■ EXERCISE INPUTS:
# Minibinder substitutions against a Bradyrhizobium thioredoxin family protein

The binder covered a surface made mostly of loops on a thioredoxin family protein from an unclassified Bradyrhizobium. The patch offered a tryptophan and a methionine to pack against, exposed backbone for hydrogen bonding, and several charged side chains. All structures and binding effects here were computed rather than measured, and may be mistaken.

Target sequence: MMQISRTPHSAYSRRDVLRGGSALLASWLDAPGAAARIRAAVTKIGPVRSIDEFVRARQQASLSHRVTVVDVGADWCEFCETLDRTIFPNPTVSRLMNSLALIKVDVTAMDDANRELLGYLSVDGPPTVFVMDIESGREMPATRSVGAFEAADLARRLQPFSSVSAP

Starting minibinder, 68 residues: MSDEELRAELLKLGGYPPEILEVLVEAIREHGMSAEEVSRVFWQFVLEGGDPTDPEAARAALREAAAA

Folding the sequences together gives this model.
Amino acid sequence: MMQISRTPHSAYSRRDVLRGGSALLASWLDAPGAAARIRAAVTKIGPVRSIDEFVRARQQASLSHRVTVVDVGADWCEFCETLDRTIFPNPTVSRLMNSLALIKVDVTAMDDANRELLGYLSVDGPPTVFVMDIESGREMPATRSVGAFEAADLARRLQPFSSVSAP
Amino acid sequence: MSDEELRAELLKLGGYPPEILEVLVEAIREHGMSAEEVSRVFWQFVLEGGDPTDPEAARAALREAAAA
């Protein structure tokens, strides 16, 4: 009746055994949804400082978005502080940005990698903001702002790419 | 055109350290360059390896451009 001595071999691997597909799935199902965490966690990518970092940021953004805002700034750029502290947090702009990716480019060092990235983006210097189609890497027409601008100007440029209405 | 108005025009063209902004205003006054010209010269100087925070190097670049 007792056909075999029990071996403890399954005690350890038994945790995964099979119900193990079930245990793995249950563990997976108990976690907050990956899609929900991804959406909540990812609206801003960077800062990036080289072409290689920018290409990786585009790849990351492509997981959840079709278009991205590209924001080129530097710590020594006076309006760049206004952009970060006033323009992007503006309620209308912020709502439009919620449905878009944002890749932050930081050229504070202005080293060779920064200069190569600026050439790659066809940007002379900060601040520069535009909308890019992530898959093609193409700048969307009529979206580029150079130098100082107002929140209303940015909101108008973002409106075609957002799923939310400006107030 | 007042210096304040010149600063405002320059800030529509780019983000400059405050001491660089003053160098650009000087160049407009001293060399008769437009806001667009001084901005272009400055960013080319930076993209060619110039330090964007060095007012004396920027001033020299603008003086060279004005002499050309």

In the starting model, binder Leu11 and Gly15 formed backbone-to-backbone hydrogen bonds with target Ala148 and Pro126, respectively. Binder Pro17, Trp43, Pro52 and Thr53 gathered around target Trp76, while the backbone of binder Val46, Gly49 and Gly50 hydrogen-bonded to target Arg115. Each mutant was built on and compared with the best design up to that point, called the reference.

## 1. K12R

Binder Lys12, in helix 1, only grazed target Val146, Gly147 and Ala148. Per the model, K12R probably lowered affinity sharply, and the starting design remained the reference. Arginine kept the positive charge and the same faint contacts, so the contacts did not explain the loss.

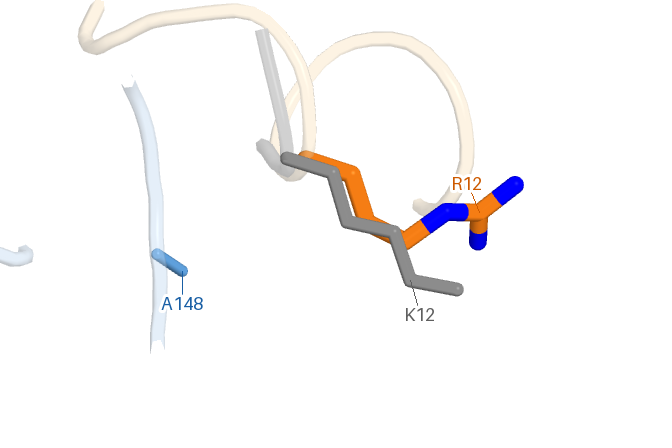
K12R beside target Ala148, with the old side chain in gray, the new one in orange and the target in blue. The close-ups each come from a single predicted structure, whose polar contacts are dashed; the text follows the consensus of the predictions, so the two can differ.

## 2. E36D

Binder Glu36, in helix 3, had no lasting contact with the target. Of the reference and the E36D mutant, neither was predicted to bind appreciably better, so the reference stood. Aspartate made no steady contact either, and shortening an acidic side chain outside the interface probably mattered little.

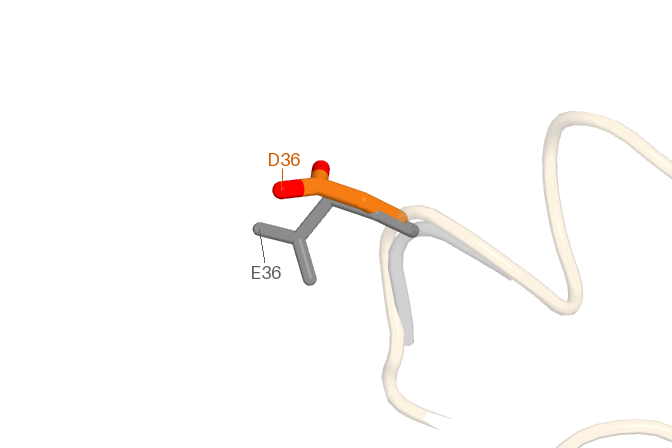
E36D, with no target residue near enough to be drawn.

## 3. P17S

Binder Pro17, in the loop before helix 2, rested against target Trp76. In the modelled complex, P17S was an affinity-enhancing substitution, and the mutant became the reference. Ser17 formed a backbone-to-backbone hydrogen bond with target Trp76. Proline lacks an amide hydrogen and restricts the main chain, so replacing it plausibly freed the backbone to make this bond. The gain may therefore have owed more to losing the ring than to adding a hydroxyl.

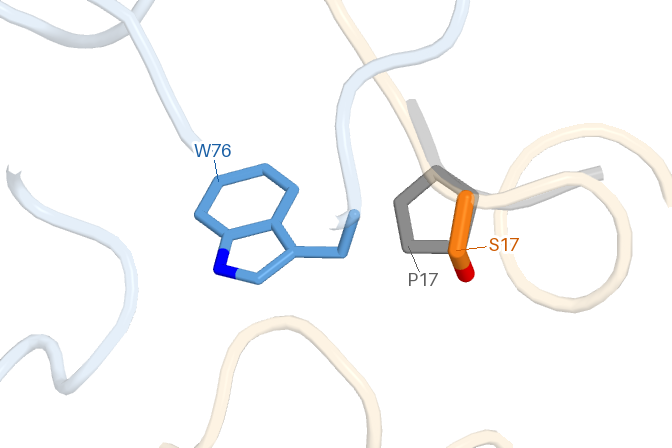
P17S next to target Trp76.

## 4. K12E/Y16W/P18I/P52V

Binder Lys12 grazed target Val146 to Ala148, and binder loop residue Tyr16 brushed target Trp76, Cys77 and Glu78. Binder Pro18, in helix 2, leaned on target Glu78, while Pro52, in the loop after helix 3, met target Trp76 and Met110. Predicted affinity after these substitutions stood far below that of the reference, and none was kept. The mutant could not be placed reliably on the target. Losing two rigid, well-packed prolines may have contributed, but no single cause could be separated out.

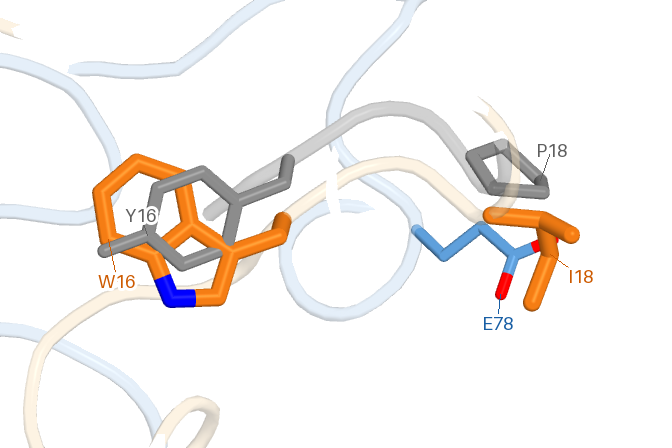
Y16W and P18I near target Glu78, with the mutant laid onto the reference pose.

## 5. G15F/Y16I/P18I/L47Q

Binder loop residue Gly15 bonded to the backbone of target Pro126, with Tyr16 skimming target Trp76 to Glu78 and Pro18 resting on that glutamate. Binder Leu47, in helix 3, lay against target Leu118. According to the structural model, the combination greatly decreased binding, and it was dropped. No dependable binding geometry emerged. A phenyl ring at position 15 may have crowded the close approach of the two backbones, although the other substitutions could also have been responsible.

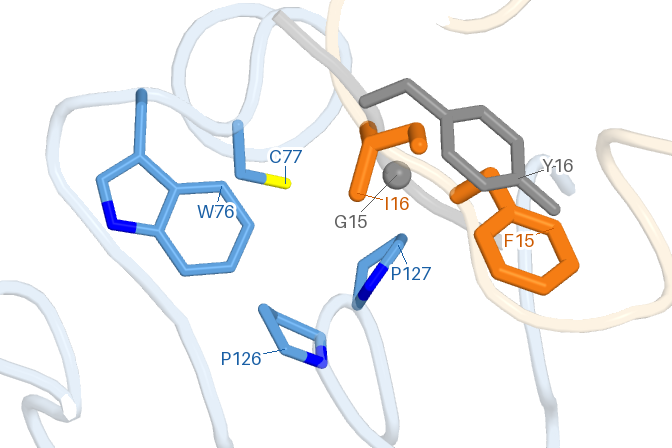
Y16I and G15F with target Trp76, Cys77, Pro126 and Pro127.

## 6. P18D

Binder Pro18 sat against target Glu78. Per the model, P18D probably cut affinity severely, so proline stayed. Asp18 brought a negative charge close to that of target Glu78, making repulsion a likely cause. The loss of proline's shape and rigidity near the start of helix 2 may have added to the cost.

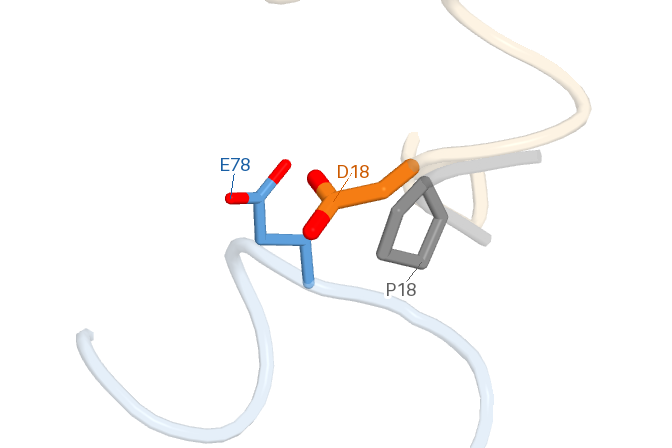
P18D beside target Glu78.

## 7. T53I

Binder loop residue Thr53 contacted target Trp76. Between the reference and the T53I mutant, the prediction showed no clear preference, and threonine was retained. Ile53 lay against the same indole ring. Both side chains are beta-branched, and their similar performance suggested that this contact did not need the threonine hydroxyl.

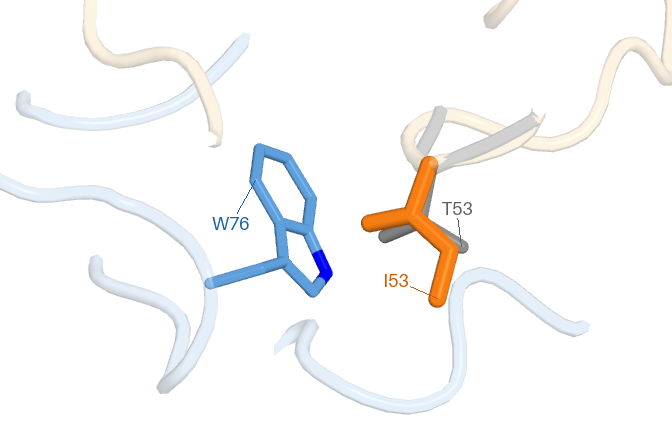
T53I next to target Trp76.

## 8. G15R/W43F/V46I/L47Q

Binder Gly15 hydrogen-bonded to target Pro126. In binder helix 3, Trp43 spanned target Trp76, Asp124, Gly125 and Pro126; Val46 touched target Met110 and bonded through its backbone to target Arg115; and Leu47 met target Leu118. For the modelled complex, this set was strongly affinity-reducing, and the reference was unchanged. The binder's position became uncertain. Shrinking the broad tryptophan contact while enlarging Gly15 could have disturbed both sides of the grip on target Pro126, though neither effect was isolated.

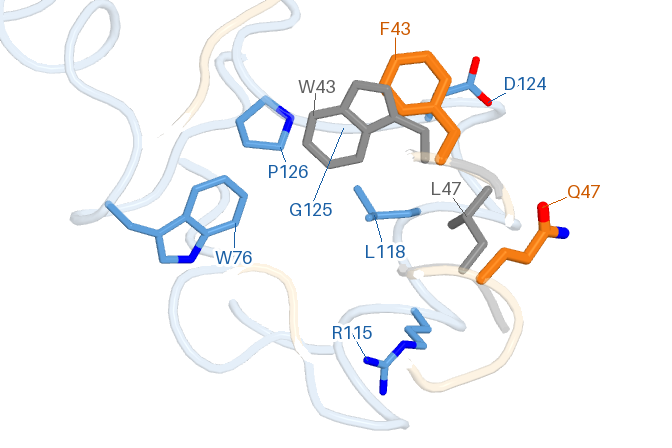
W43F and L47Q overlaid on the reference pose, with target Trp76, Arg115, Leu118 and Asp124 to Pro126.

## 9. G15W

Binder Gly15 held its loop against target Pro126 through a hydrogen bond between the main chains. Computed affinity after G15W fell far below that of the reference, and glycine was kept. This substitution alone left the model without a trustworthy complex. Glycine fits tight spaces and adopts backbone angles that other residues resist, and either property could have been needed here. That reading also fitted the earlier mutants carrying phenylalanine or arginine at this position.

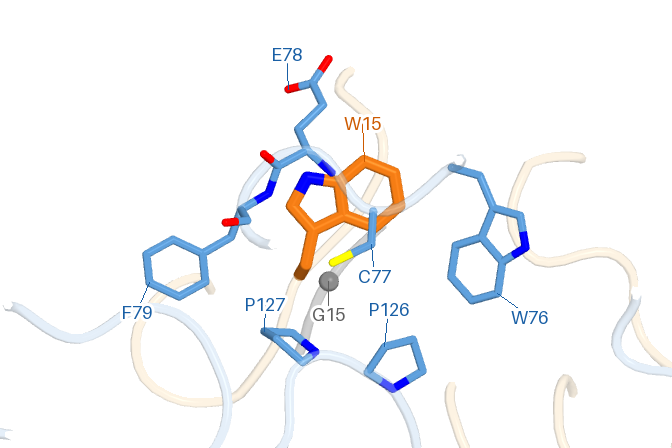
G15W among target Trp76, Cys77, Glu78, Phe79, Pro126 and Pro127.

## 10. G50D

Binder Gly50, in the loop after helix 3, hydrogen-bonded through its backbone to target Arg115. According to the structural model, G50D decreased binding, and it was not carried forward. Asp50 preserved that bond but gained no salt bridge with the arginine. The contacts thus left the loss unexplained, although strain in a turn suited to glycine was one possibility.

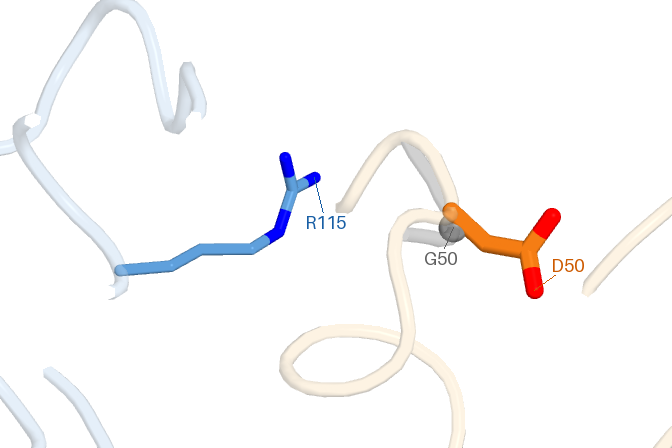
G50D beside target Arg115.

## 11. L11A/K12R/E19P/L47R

■ WHAT IS BEING ASKED: Could you report all lines of the listing that hold "also"?

■ RESULT FOR THIS TASK:
Binder loop residue Gly15 bonded to the backbone of target Pro126, with Tyr16 skimming target Trp76 to Glu78 and Pro18 resting on that glutamate. Binder Leu47, in helix 3, lay against target Leu118. According to the structural model, the combination greatly decreased binding, and it was dropped. No dependable binding geometry emerged. A phenyl ring at position 15 may have crowded the close approach of the two backbones, although the other substitutions could also have been responsible.
Binder Gly15 held its loop against target Pro126 through a hydrogen bond between the main chains. Computed affinity after G15W fell far below that of the reference, and glycine was kept. This substitution alone left the model without a trustworthy complex. Glycine fits tight spaces and adopts backbone angles that other residues resist, and either property could have been needed here. That reading also fitted the earlier mutants carrying phenylalanine or arginine at this position.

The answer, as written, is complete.